A flicker of distaste crossed his face. “It might not occur to you, determined as you are to suffer nobly, but you are better off with me than with Chelubey. He was shamed in Moscow; the whole army knows the tale. He will torture you. And if he is feeling inspired, perhaps he will force you in front of your brother, to pass along a little share of the humiliation.”
“Is that my choice then? Be raped publicly there or privately here?”
He snorted. “Fortunately for you, I prefer women who look and behave like women. Tell me what I want to know, and I will protect you from Chelubey.”
Their eyes locked. Vasya took a deep breath, and gambled. “I have a message from the Grand Prince of Moscow.”
His features sharpened. “Do you? Strange choice of messenger.”
She shrugged. “I’m here, aren’t I?”
Oleg laid sword and whetstone aside. “That is true. But perhaps you are lying. Have you a token? If so, did you eat it? I’ll swear it’s not on you now.”
She didn’t know if she could do it. But she made her voice steady when she said, “I have a sign.”
“Very well. Show me.”
“I will,” she said. “If you tell me why Chelubey said that Dmitrii Ivanovich had devised a novel way to get rid of his cousins.”
Oleg shrugged. “The Prince of Serpukhov is a prisoner here as well.
Wasn’t Dmitrii wondering where he had got to?” Oleg paused. “Ah.
Messenger, are you? Or a rescue party? Either way it seems unlikely.”
Vasya didn’t reply.
“In any case it was bad planning on Dmitrii’s part,” finished Oleg.
“Now Mamai has three of his first cousins.” He crossed his arms.
“Now. What is this sign of yours?”
Ignoring her splitting headache, Vasya cupped her hands and filled them with the memory of fire.
Swearing, Oleg scrambled up and back from the fire in her fingers.
She was still kneeling on the floor; she looked up at him through the flames. “Oleg Ivanovich, Mamai is going to lose this war.”

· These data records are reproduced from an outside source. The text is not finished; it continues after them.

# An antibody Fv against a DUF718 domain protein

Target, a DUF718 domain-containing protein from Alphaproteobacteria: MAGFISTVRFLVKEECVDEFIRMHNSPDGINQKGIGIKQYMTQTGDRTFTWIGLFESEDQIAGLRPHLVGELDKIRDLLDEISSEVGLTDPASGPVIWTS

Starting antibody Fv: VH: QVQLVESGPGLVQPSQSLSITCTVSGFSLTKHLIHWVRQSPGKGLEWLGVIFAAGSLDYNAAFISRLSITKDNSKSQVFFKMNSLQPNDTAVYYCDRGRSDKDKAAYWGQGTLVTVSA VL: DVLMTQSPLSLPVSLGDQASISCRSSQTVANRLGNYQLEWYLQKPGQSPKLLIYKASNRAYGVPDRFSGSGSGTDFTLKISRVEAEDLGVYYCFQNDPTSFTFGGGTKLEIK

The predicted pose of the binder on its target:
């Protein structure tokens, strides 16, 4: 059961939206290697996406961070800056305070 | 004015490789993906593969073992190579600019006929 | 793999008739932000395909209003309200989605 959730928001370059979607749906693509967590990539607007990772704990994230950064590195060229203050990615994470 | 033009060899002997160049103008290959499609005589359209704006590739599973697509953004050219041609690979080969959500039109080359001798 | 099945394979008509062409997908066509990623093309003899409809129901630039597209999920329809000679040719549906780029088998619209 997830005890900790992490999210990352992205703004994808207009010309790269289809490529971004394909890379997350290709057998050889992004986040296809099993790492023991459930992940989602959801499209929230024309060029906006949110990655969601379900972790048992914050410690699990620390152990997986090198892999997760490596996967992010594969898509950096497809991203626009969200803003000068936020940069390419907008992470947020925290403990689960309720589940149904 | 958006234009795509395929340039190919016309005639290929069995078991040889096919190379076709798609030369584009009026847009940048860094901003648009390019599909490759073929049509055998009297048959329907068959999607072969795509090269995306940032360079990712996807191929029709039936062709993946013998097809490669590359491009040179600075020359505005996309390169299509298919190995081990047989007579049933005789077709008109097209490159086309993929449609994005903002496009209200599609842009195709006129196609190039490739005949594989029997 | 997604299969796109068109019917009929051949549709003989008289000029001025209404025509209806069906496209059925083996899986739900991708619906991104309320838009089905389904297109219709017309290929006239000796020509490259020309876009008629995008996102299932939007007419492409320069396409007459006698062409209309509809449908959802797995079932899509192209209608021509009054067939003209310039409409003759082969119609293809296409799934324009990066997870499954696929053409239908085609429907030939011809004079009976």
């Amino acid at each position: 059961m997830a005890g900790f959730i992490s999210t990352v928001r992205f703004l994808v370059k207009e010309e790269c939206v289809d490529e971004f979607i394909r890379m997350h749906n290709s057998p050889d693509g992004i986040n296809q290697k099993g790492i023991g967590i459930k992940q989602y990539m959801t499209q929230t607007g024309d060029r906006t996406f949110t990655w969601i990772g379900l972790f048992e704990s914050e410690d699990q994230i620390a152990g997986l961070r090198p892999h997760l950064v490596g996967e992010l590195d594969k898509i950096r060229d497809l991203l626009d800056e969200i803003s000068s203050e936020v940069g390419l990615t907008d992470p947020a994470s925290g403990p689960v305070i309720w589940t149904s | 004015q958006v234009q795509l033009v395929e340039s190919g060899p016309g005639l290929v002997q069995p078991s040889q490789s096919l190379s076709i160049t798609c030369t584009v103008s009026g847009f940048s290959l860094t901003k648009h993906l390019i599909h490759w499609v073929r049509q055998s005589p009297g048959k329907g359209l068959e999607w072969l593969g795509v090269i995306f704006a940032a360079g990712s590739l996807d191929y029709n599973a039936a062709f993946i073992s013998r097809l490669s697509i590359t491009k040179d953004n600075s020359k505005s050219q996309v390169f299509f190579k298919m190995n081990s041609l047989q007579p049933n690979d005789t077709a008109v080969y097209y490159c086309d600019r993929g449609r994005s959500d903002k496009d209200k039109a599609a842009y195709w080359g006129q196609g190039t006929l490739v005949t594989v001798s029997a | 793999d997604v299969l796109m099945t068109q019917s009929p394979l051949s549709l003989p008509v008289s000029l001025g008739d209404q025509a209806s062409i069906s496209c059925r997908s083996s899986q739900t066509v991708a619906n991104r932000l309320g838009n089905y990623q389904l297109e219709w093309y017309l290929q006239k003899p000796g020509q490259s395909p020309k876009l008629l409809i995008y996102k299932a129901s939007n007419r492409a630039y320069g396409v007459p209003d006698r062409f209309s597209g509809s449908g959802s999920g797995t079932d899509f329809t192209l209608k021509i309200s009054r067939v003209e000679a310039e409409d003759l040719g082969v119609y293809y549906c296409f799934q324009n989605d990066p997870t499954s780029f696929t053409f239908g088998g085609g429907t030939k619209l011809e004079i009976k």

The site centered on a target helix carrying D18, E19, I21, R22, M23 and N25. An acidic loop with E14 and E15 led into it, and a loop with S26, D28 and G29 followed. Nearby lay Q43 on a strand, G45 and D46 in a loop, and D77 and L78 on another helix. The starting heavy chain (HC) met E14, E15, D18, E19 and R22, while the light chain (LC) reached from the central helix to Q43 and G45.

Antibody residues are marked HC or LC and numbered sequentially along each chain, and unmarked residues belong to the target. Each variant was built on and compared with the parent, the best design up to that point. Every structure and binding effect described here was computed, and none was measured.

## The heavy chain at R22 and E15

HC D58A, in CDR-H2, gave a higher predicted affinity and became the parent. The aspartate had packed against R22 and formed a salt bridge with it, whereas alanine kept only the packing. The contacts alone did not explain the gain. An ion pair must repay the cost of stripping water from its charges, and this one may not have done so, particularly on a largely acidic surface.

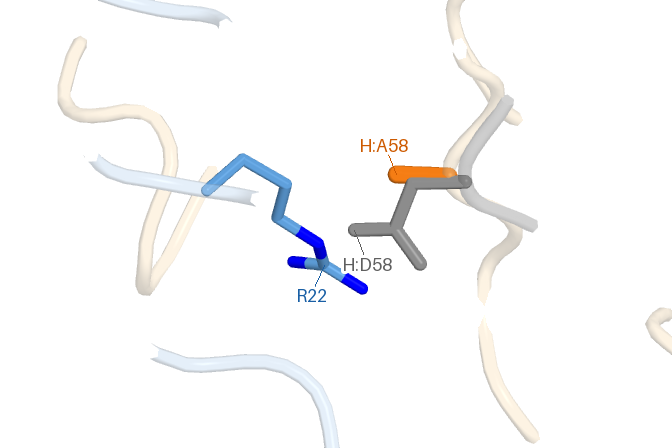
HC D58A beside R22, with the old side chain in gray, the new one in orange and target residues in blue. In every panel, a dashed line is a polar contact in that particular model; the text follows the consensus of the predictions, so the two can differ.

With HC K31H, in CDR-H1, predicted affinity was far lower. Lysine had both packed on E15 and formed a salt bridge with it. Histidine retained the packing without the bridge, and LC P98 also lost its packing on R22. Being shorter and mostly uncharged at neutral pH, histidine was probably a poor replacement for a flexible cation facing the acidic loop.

“A ragtag army of Rus’ is going to lose to the Golden Horde?” But Oleg’s voice was thin and breathless; his eyes were on the flames. He reached out to touch, then jerked back at the heat. The fire didn’t hurt her, though she could see the hairs on her arms crisping. “A fine trick,” he said. “Has Dmitrii made alliance with devils? It won’t defeat an army. Do you know how many horses Mamai has? How many arrows, how many men? If every man in Rus’ fought on Dmitrii’s side, he’d still be outnumbered two to one.”
But Oleg did not take his eyes off Vasya’s hands.

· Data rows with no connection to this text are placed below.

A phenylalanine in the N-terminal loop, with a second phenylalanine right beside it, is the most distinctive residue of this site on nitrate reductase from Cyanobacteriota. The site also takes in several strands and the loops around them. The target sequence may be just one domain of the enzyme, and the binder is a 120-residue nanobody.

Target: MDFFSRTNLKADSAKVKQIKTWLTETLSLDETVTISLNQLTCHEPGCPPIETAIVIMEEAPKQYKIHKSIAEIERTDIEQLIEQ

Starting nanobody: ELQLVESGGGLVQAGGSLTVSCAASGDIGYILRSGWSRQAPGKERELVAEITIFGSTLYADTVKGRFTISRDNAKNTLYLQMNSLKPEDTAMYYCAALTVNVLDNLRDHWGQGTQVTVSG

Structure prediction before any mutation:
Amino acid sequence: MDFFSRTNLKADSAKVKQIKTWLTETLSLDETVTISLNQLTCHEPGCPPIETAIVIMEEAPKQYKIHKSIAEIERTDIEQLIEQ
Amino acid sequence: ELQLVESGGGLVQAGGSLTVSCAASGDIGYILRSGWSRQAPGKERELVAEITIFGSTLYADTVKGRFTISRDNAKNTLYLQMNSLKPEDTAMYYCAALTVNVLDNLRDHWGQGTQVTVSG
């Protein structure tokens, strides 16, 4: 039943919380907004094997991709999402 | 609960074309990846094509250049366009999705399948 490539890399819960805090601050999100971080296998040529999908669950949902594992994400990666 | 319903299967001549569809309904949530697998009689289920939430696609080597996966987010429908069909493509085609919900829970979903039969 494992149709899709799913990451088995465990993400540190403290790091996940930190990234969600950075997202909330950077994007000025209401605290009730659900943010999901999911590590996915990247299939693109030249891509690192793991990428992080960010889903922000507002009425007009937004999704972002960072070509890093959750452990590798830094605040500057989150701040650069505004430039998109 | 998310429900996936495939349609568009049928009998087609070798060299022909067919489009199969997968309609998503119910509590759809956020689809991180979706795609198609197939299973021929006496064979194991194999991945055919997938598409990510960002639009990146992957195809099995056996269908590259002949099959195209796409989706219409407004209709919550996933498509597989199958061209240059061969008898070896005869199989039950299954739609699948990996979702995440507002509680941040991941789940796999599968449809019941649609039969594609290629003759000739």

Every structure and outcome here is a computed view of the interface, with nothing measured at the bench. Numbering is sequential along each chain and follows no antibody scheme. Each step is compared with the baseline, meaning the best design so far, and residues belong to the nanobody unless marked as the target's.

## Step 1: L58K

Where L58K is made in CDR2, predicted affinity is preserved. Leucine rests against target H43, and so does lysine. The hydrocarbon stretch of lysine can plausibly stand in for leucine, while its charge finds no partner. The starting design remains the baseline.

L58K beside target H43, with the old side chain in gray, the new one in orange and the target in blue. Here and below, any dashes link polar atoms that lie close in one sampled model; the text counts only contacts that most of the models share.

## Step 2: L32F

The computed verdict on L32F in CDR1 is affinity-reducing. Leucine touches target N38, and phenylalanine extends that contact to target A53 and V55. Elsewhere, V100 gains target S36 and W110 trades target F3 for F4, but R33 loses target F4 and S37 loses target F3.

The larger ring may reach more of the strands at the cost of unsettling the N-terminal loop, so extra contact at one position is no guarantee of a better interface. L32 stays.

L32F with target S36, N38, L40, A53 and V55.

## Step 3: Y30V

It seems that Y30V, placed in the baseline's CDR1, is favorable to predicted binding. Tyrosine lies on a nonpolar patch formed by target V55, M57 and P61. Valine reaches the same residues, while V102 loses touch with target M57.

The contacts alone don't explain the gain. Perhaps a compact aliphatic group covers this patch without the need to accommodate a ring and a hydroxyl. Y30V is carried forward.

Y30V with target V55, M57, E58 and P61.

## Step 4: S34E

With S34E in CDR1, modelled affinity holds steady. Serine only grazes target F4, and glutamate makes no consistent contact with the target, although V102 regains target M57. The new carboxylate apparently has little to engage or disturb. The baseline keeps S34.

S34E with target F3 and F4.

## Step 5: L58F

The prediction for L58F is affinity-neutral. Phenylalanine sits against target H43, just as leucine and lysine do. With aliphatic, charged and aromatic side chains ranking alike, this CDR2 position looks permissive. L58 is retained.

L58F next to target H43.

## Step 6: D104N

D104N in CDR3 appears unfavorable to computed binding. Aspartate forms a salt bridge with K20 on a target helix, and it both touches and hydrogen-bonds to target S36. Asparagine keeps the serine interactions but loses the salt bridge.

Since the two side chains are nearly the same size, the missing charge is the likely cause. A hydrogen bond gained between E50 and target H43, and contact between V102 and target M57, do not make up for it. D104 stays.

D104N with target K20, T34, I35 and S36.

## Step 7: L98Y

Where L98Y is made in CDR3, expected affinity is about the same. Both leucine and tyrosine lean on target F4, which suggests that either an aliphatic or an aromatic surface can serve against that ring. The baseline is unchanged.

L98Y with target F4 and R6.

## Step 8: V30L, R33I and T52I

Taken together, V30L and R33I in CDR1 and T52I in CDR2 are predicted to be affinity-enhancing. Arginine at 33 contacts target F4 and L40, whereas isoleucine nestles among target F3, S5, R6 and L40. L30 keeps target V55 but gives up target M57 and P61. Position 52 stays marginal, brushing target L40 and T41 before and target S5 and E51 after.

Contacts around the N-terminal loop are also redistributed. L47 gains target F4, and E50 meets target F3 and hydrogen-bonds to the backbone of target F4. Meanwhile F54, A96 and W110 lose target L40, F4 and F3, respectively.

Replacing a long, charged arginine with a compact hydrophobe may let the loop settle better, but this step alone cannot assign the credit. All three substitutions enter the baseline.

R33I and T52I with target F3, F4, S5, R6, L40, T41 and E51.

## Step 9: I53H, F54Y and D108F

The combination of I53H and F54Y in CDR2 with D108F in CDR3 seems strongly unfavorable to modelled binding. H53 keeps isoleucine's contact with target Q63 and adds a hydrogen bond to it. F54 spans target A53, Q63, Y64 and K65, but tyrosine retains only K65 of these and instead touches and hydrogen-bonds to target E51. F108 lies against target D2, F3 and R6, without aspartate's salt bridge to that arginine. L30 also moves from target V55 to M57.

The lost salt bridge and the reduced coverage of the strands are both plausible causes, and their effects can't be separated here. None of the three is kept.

Vasya was straining every nerve, through pain, through headache, to keep her face unruffled, to keep steady the memory of fire. Oleg had sided with the enemy to protect his people. A practical man. One she could perhaps reason with. “Tricks with fire?” she said. “Is that what you think? No. Fire and water and darkness all together; the old powers of this land are going to battle alongside the new.” She hoped it was true. “Your general is going to lose. I am the sign of it, and the proof.”
“That Dmitrii Ivanovich has sold his soul for black sorcery?” Oleg made the sign of the cross.

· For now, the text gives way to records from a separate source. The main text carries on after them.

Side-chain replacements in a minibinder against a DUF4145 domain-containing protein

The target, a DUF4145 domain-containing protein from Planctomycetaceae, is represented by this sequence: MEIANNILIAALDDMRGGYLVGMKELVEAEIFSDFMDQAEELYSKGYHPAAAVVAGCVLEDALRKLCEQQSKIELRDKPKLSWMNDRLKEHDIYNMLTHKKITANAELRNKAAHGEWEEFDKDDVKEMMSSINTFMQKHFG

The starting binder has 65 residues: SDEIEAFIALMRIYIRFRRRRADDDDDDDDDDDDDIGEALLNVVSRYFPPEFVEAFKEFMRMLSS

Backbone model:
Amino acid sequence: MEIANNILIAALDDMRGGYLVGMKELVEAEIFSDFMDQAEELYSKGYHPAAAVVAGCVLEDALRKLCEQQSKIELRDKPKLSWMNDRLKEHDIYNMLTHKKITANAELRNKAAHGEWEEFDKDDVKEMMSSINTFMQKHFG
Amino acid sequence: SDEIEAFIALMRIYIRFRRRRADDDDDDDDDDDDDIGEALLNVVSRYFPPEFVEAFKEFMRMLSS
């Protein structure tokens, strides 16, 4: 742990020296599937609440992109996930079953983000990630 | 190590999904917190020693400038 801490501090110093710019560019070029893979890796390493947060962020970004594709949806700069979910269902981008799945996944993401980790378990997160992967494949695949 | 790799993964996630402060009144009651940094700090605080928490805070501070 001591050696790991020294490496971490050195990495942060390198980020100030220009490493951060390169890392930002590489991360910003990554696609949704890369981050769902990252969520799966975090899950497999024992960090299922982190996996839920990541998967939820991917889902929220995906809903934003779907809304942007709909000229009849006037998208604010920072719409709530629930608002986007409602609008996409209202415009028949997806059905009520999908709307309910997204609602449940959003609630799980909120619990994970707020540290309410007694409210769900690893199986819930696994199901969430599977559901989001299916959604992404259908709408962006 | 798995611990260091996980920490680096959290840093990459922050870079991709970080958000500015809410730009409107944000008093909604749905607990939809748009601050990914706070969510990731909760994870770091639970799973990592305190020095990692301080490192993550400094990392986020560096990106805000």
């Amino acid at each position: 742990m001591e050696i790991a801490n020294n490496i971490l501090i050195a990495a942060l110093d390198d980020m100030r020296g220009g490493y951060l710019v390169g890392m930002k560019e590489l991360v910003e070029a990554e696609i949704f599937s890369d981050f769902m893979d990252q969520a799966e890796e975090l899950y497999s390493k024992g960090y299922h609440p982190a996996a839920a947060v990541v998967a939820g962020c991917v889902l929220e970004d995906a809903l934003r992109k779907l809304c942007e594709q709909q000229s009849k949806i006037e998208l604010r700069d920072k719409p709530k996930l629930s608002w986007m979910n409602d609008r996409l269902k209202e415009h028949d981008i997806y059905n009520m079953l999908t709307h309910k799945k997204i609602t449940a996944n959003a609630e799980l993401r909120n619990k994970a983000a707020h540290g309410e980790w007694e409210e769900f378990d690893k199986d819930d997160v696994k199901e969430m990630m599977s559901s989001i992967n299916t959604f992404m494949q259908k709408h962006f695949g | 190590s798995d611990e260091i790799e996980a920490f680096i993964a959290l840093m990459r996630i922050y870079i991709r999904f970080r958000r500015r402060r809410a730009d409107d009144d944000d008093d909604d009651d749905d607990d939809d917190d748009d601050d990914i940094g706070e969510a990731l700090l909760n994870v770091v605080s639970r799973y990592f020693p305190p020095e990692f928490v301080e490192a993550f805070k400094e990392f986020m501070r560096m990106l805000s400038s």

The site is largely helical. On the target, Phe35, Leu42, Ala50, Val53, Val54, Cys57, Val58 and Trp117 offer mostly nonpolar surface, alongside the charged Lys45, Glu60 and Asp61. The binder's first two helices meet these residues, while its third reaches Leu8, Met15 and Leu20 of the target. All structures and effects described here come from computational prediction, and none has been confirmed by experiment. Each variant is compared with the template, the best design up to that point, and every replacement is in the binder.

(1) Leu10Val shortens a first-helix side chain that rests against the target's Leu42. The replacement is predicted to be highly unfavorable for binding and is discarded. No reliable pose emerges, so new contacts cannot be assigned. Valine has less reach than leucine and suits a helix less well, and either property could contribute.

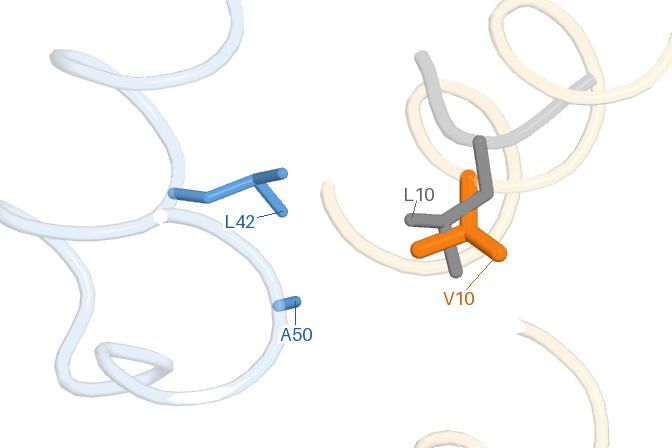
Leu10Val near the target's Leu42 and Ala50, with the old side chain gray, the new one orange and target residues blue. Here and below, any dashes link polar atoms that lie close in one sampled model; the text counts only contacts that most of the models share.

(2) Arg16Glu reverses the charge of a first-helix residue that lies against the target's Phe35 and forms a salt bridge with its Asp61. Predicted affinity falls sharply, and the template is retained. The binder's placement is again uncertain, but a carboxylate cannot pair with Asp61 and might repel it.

“Is it black sorcery to defend the soil that bore us?” She shut her hands abruptly, extinguishing the flames. “Why did you take me from Chelubey, Oleg Ivanovich?”
“Misplaced kindness,” said Oleg. “Also, I do not like Chelubey.” He reached out a flinching hand to touch her palms, which were quite cool.
“Dmitrii’s side has powers you cannot see,” she said. “We have powers you cannot see. Better to fight for your own, Oleg Ivanovich, than defend a conqueror. Will you help me?”